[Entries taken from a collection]
•••••

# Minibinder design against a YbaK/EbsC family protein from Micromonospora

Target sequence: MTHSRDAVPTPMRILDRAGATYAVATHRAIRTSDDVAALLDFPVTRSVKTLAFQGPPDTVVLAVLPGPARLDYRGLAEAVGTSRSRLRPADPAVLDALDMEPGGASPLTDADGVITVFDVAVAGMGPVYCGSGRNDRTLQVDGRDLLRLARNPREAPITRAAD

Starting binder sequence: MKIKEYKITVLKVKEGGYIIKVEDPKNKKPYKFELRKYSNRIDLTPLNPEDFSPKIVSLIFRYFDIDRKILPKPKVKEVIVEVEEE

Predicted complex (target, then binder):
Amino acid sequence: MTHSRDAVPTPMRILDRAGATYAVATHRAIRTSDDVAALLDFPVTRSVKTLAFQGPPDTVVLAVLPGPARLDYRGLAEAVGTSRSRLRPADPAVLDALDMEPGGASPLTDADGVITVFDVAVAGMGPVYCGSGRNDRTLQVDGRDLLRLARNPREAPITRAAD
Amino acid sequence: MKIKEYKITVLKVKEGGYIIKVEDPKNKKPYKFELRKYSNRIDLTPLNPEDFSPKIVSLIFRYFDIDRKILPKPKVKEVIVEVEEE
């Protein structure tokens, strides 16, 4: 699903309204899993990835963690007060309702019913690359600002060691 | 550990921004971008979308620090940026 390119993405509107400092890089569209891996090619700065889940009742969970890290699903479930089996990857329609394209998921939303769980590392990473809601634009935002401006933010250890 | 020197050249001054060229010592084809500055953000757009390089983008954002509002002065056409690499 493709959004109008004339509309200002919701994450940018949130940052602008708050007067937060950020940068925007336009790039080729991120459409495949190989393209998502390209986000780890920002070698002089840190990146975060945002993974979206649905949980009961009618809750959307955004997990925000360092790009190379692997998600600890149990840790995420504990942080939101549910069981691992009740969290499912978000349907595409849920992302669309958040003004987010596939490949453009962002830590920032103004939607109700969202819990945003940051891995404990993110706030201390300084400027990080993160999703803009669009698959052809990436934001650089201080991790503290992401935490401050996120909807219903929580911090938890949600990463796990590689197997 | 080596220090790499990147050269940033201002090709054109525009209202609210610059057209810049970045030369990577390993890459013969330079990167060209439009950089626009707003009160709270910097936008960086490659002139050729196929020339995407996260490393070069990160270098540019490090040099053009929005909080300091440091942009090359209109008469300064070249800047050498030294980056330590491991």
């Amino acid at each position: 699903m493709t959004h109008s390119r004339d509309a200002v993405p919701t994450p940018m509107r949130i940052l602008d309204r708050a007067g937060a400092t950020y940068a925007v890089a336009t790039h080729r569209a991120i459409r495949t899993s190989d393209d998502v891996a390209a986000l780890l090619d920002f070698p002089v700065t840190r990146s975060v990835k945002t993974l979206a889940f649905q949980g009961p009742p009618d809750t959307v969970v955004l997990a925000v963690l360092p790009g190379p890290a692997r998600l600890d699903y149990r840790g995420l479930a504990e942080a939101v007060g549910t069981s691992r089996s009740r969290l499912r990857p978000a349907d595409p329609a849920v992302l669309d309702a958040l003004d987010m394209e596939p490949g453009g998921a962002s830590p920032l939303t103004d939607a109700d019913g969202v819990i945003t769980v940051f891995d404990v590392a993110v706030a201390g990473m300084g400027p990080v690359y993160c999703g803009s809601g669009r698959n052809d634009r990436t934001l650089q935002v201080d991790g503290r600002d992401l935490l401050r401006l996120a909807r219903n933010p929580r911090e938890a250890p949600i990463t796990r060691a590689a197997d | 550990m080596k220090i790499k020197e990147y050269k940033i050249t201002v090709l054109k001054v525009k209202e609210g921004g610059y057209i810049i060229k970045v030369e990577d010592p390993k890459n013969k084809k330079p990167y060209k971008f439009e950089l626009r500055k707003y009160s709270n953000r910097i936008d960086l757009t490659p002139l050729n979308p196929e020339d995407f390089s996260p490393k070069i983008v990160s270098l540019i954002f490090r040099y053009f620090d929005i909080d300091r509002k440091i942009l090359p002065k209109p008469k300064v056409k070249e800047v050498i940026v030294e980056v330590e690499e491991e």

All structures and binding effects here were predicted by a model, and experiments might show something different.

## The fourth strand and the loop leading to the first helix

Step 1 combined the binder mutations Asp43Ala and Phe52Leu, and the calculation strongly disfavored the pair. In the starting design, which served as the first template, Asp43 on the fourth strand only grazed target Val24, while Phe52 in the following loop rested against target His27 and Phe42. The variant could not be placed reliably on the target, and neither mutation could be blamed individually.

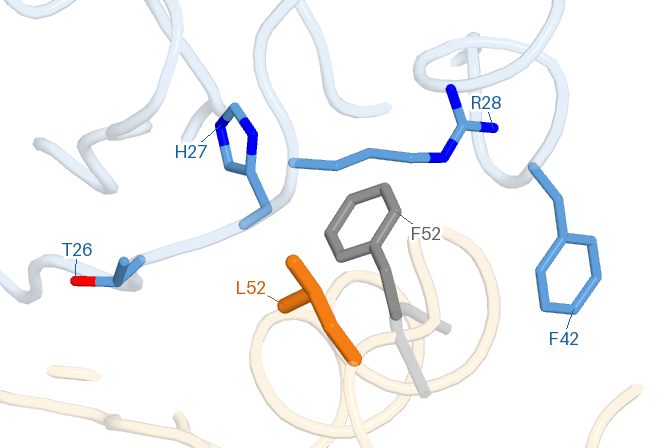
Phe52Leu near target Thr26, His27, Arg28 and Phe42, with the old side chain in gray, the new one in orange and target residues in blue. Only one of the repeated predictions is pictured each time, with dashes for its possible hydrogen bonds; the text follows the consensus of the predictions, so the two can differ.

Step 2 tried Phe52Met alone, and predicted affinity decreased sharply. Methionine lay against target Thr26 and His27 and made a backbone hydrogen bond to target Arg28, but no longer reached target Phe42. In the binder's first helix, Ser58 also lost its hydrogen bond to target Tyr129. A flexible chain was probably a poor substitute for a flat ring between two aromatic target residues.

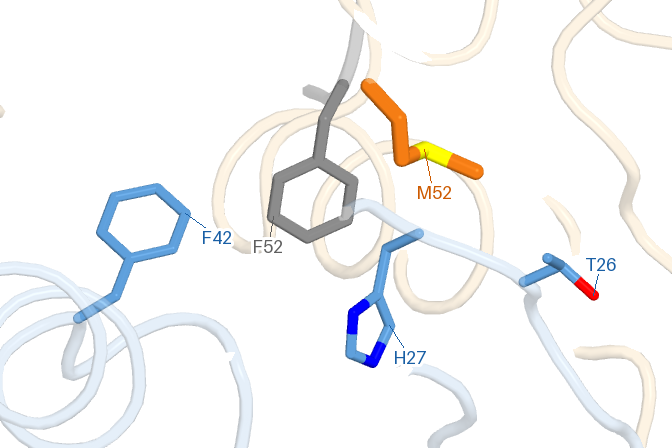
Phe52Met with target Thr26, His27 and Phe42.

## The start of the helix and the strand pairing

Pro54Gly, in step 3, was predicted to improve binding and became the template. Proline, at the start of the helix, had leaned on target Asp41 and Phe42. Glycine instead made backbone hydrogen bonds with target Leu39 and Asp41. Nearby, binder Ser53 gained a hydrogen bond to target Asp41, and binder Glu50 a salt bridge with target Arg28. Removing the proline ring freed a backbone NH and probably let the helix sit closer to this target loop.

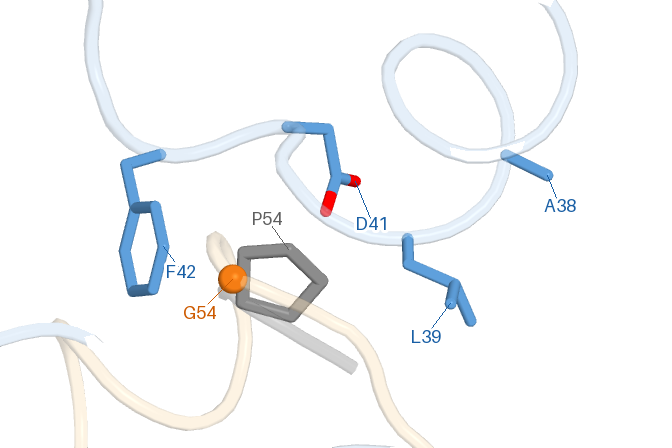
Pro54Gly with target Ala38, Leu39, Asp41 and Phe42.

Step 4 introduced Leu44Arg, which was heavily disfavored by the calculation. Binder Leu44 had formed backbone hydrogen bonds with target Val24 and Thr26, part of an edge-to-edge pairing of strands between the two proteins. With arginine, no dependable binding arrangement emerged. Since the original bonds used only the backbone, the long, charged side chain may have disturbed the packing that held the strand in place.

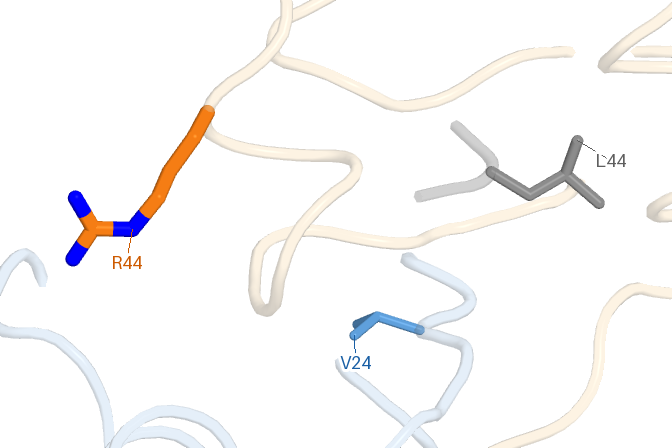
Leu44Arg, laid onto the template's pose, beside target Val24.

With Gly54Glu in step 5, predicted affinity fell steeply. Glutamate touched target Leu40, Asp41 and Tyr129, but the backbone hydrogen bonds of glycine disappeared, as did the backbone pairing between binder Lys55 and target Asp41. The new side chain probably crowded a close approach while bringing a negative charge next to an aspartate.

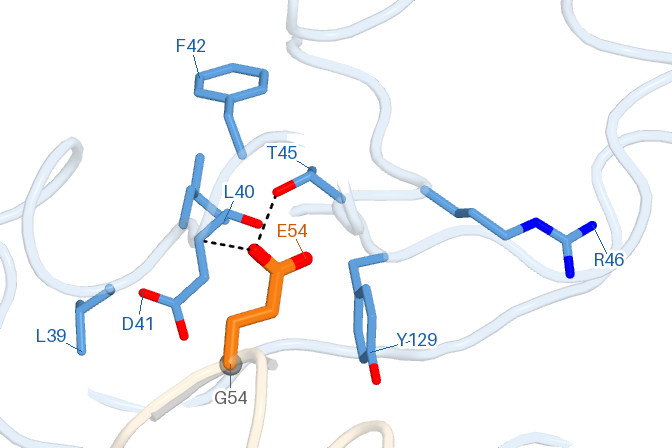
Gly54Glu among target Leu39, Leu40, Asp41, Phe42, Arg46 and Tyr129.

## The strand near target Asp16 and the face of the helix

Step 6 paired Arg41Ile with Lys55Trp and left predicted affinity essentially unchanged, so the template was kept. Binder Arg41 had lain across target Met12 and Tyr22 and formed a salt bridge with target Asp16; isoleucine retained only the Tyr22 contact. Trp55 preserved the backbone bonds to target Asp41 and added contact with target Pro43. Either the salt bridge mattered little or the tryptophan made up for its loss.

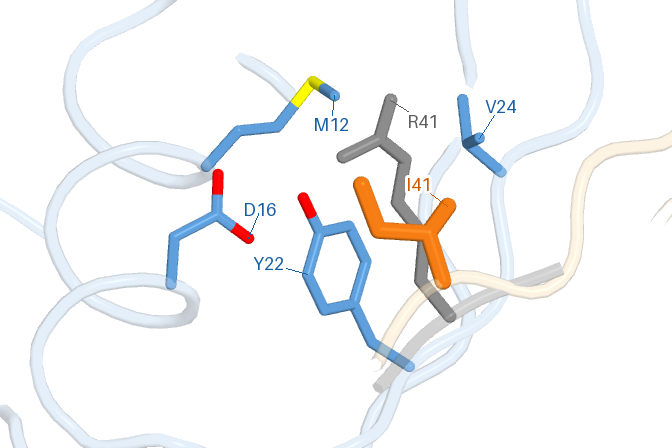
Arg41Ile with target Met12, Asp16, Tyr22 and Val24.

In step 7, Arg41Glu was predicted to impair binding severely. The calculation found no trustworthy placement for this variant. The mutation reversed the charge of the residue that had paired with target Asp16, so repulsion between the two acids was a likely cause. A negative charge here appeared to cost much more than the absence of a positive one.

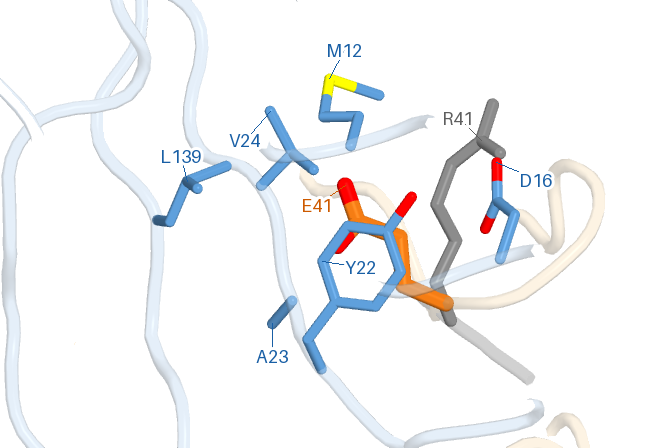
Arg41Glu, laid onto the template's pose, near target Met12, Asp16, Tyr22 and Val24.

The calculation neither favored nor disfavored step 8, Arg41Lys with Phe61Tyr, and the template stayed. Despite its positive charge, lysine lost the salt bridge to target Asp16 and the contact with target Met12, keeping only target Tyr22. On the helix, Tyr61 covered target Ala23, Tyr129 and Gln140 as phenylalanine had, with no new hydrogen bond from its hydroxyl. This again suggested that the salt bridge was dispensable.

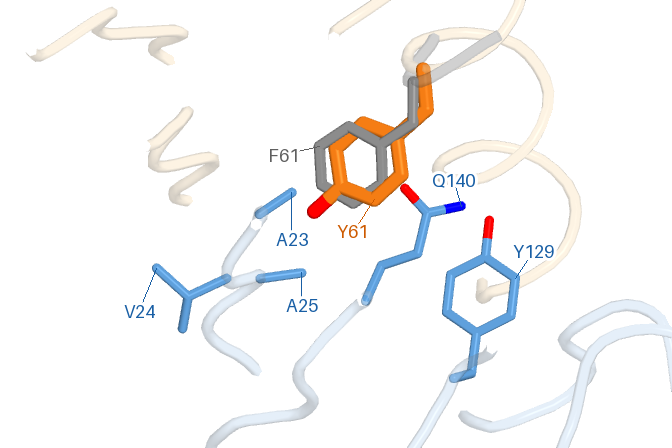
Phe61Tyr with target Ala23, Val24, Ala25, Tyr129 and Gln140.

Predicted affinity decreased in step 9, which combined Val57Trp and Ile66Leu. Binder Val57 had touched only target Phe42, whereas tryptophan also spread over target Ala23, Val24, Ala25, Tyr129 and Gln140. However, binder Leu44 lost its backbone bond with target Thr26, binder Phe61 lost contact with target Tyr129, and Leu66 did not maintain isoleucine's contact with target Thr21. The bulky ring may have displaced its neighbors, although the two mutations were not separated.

•••••

§ Action item
Using the entries above, restate word for word every line from the one that contains "Phe61Tyr with target" through the last.

§ Solution to the exercise
Phe61Tyr with target Ala23, Val24, Ala25, Tyr129 and Gln140.

Predicted affinity decreased in step 9, which combined Val57Trp and Ile66Leu. Binder Val57 had touched only target Phe42, whereas tryptophan also spread over target Ala23, Val24, Ala25, Tyr129 and Gln140. However, binder Leu44 lost its backbone bond with target Thr26, binder Phe61 lost contact with target Tyr129, and Leu66 did not maintain isoleucine's contact with target Thr21. The bulky ring may have displaced its neighbors, although the two mutations were not separated.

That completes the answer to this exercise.